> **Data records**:

• • • • • • •

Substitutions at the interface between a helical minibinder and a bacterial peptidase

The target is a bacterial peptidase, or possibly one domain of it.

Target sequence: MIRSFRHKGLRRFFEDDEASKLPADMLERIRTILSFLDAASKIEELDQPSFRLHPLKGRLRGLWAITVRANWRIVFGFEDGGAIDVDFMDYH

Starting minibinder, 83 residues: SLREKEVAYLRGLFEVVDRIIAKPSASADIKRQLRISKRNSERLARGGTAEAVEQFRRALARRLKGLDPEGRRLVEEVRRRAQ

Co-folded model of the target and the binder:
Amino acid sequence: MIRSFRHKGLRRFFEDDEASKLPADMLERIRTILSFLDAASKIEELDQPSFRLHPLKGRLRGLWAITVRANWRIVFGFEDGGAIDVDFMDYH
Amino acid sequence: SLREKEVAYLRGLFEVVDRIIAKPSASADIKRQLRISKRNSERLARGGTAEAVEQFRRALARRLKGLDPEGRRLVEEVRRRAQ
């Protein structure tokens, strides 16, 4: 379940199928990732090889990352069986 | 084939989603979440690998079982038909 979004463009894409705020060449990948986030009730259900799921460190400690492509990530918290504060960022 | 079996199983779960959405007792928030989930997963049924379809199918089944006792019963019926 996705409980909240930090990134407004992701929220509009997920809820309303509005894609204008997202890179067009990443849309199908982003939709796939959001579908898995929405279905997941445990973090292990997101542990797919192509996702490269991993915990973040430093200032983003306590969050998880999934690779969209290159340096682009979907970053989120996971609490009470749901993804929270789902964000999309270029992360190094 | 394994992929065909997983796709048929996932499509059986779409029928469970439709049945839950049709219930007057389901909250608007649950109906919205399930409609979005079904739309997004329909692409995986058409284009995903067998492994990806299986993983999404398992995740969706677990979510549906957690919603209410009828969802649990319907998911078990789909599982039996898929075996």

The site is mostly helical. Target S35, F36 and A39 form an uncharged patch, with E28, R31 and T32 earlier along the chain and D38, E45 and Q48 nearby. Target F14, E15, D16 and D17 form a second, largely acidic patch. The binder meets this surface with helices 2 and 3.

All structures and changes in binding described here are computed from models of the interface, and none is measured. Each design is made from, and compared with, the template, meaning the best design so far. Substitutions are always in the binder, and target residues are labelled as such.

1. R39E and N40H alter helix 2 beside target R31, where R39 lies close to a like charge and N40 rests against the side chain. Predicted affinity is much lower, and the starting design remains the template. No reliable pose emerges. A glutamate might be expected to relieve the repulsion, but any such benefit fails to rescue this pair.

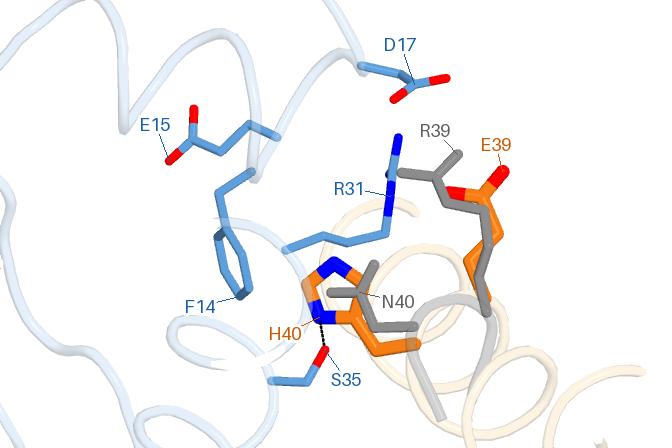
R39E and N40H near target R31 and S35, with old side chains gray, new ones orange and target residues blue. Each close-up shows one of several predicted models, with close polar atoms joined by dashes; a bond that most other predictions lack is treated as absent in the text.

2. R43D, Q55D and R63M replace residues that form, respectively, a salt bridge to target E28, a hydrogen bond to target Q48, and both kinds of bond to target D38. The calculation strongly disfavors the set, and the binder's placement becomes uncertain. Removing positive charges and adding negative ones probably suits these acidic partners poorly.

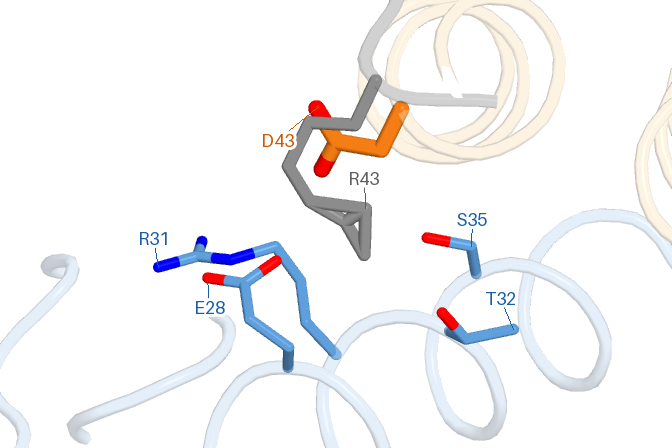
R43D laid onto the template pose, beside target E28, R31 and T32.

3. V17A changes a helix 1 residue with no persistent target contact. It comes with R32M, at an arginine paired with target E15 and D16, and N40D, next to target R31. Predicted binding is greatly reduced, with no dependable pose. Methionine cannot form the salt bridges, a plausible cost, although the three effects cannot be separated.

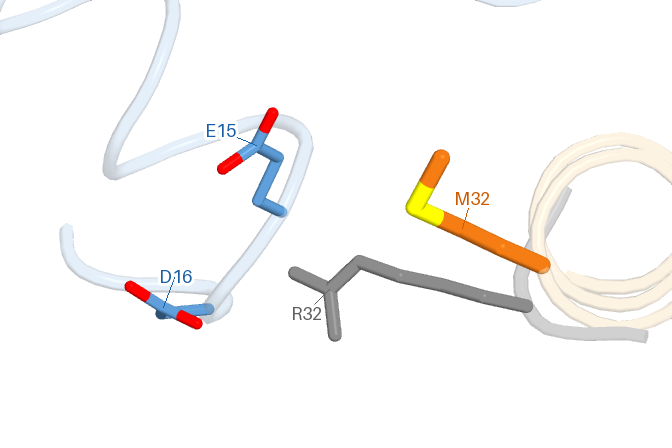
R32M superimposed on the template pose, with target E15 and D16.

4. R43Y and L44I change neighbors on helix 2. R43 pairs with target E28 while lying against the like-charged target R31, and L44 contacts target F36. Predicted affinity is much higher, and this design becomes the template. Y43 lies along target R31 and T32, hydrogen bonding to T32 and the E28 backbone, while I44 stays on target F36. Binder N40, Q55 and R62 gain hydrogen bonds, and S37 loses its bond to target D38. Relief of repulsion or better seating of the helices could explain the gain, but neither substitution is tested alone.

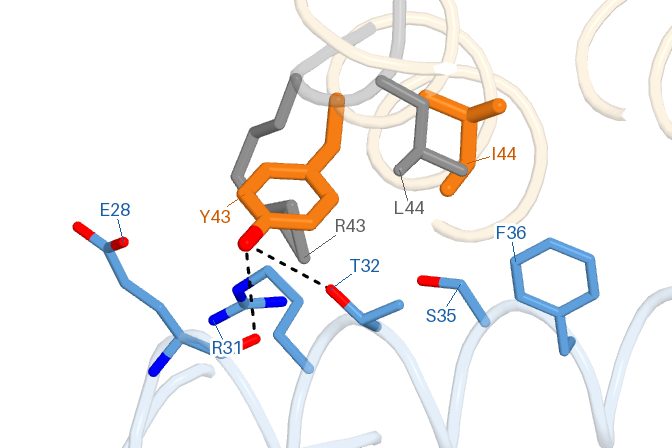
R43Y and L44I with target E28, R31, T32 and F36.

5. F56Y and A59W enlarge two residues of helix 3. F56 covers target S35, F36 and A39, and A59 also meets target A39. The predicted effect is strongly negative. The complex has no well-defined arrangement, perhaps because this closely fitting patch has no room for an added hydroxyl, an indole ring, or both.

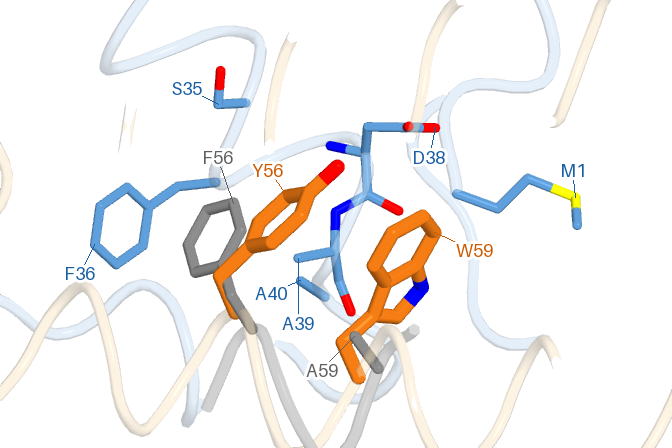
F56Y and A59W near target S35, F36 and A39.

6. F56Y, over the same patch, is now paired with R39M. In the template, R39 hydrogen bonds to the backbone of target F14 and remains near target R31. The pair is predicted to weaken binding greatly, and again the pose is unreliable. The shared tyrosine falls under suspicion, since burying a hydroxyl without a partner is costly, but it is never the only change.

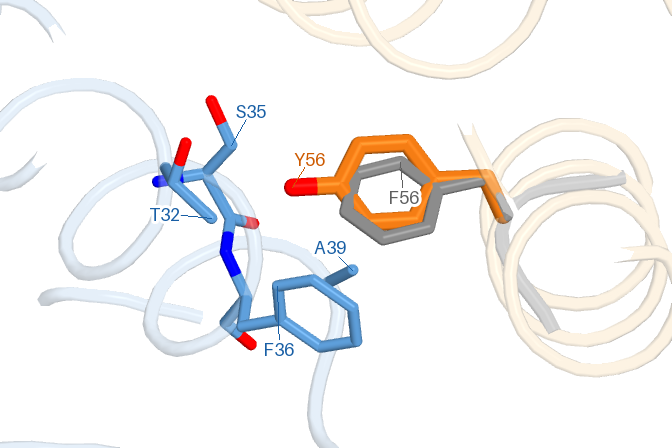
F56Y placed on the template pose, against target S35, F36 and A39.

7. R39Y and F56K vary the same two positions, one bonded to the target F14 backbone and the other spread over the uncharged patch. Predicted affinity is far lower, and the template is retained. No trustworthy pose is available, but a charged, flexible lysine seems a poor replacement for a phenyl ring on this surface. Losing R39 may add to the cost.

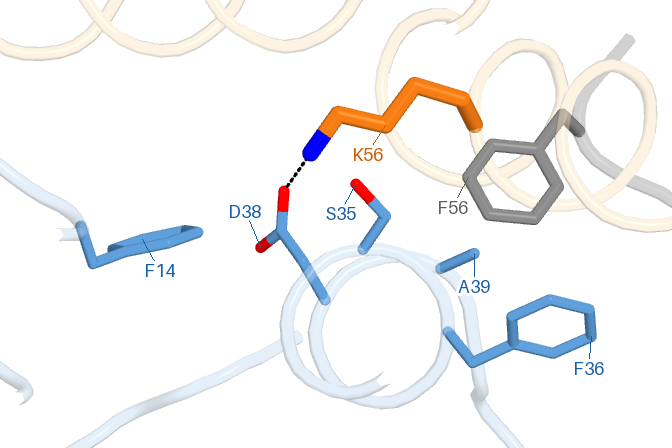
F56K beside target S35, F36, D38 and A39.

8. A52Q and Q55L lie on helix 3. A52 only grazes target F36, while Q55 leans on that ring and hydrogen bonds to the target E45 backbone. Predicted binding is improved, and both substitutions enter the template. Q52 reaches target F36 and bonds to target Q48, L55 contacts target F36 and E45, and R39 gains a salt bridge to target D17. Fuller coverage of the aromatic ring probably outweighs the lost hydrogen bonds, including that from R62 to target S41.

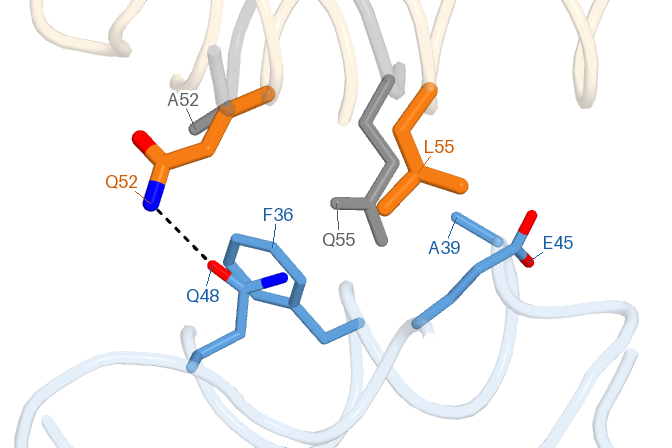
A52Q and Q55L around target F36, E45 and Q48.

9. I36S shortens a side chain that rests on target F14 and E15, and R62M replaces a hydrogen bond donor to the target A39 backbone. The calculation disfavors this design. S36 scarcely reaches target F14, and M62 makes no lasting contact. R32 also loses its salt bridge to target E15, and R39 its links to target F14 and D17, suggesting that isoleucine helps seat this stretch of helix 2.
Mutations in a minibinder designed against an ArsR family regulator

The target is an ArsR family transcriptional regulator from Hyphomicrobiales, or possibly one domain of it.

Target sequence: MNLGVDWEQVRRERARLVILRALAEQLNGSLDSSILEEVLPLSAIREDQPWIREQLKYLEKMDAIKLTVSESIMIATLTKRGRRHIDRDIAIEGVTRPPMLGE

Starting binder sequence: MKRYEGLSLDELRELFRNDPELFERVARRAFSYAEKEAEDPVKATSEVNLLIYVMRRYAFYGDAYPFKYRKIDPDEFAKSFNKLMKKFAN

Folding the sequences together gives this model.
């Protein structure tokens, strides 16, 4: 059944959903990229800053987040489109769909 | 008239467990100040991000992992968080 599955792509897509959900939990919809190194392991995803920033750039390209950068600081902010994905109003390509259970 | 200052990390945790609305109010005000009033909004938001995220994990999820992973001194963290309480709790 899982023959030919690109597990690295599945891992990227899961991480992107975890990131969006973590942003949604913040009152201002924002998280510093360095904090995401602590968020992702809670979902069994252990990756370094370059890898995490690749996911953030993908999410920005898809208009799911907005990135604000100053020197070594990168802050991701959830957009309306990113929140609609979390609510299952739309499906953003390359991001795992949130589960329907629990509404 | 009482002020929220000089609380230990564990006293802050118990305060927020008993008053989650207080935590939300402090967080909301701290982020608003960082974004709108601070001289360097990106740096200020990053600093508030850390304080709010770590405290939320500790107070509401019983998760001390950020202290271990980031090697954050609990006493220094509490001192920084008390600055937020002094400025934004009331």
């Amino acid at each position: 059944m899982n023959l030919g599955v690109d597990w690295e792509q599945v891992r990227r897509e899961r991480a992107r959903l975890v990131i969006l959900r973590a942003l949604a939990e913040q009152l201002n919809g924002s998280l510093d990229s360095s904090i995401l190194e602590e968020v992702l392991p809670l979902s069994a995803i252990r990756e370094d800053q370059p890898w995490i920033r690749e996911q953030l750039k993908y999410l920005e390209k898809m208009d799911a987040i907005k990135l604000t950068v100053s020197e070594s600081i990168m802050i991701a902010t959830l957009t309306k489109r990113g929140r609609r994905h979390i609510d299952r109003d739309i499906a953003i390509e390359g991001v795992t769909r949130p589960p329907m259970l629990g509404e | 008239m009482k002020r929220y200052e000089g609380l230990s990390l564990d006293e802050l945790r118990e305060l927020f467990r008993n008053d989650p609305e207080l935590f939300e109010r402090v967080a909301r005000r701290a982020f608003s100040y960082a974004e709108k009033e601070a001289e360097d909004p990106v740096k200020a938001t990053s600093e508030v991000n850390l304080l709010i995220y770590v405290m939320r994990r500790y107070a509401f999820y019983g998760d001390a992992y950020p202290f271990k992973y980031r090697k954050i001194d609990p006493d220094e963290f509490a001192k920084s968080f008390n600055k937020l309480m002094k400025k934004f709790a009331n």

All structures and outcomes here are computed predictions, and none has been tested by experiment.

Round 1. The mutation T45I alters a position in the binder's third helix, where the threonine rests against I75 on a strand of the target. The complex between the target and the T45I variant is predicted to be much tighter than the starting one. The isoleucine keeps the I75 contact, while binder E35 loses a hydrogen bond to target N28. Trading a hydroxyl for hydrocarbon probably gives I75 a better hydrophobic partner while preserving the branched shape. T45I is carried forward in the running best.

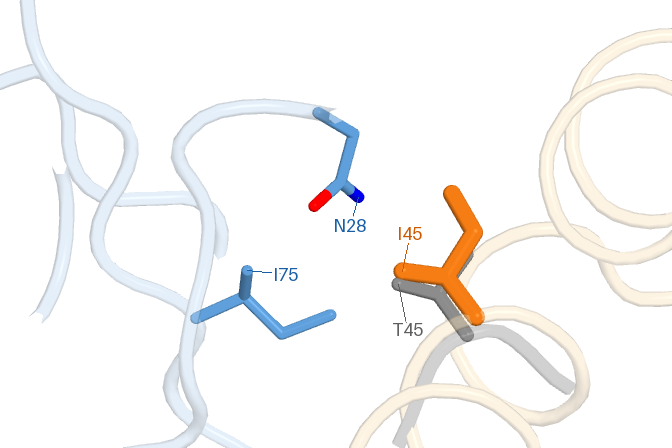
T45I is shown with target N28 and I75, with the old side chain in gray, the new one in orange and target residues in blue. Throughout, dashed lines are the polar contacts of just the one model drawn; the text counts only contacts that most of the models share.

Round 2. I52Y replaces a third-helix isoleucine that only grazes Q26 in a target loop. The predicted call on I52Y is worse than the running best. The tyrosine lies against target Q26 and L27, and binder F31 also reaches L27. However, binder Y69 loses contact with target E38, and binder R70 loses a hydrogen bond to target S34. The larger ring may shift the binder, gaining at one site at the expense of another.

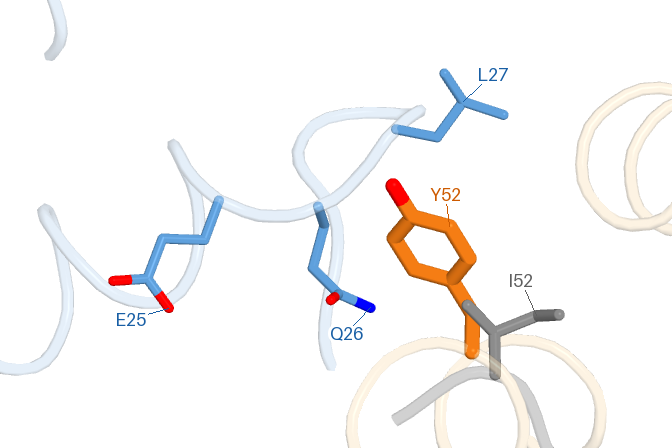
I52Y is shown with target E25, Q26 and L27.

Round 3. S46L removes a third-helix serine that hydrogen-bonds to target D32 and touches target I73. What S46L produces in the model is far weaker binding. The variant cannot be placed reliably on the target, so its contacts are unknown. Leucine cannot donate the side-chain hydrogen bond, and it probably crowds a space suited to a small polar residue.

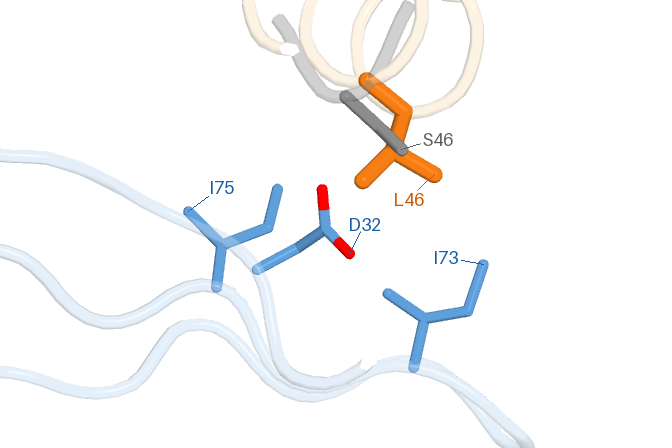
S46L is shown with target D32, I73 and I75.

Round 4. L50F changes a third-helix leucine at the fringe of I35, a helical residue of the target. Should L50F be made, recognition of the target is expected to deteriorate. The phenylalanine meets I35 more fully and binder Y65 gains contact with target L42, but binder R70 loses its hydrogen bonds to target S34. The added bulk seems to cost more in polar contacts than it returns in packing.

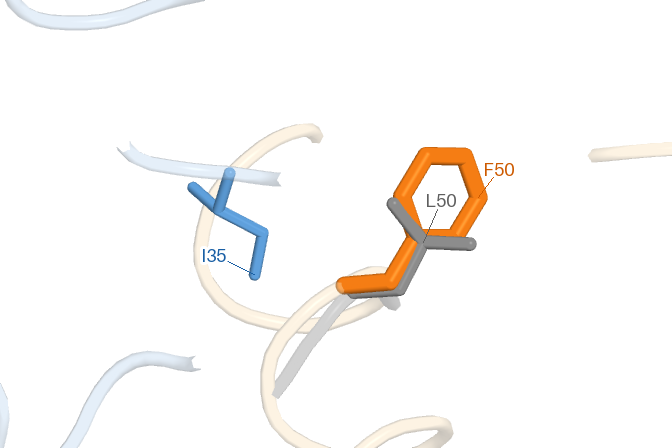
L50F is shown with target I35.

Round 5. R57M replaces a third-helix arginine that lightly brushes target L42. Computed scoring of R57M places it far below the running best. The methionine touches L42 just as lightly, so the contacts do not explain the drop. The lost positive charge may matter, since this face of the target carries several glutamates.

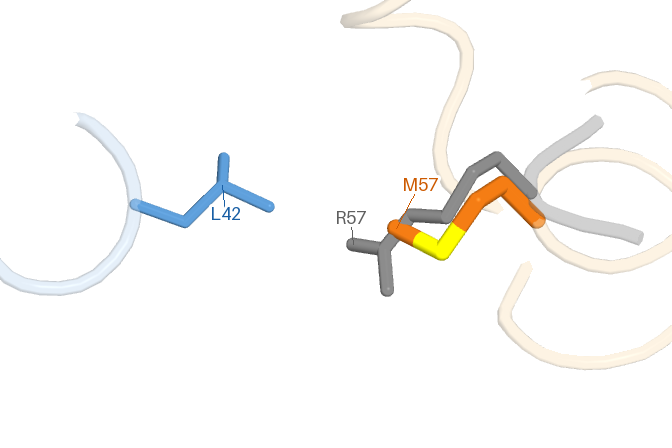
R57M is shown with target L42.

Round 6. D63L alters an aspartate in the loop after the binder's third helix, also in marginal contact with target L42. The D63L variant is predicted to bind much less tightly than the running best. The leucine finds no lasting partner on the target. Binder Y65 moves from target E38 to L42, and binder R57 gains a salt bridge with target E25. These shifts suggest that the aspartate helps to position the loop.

• • • • • • •

> **Task directions**: Now transcribe the lines above exactly, starting at the line containing "All structures and changes" and ending at the line containing "3. V17A changes", both lines included, pictures excluded.

> **Task answer**:
All structures and changes in binding described here are computed from models of the interface, and none is measured. Each design is made from, and compared with, the template, meaning the best design so far. Substitutions are always in the binder, and target residues are labelled as such.

1. R39E and N40H alter helix 2 beside target R31, where R39 lies close to a like charge and N40 rests against the side chain. Predicted affinity is much lower, and the starting design remains the template. No reliable pose emerges. A glutamate might be expected to relieve the repulsion, but any such benefit fails to rescue this pair.

R39E and N40H near target R31 and S35, with old side chains gray, new ones orange and target residues blue. Each close-up shows one of several predicted models, with close polar atoms joined by dashes; a bond that most other predictions lack is treated as absent in the text.

2. R43D, Q55D and R63M replace residues that form, respectively, a salt bridge to target E28, a hydrogen bond to target Q48, and both kinds of bond to target D38. The calculation strongly disfavors the set, and the binder's placement becomes uncertain. Removing positive charges and adding negative ones probably suits these acidic partners poorly.

R43D laid onto the template pose, beside target E28, R31 and T32.

3. V17A changes a helix 1 residue with no persistent target contact. It comes with R32M, at an arginine paired with target E15 and D16, and N40D, next to target R31. Predicted binding is greatly reduced, with no dependable pose. Methionine cannot form the salt bridges, a plausible cost, although the three effects cannot be separated.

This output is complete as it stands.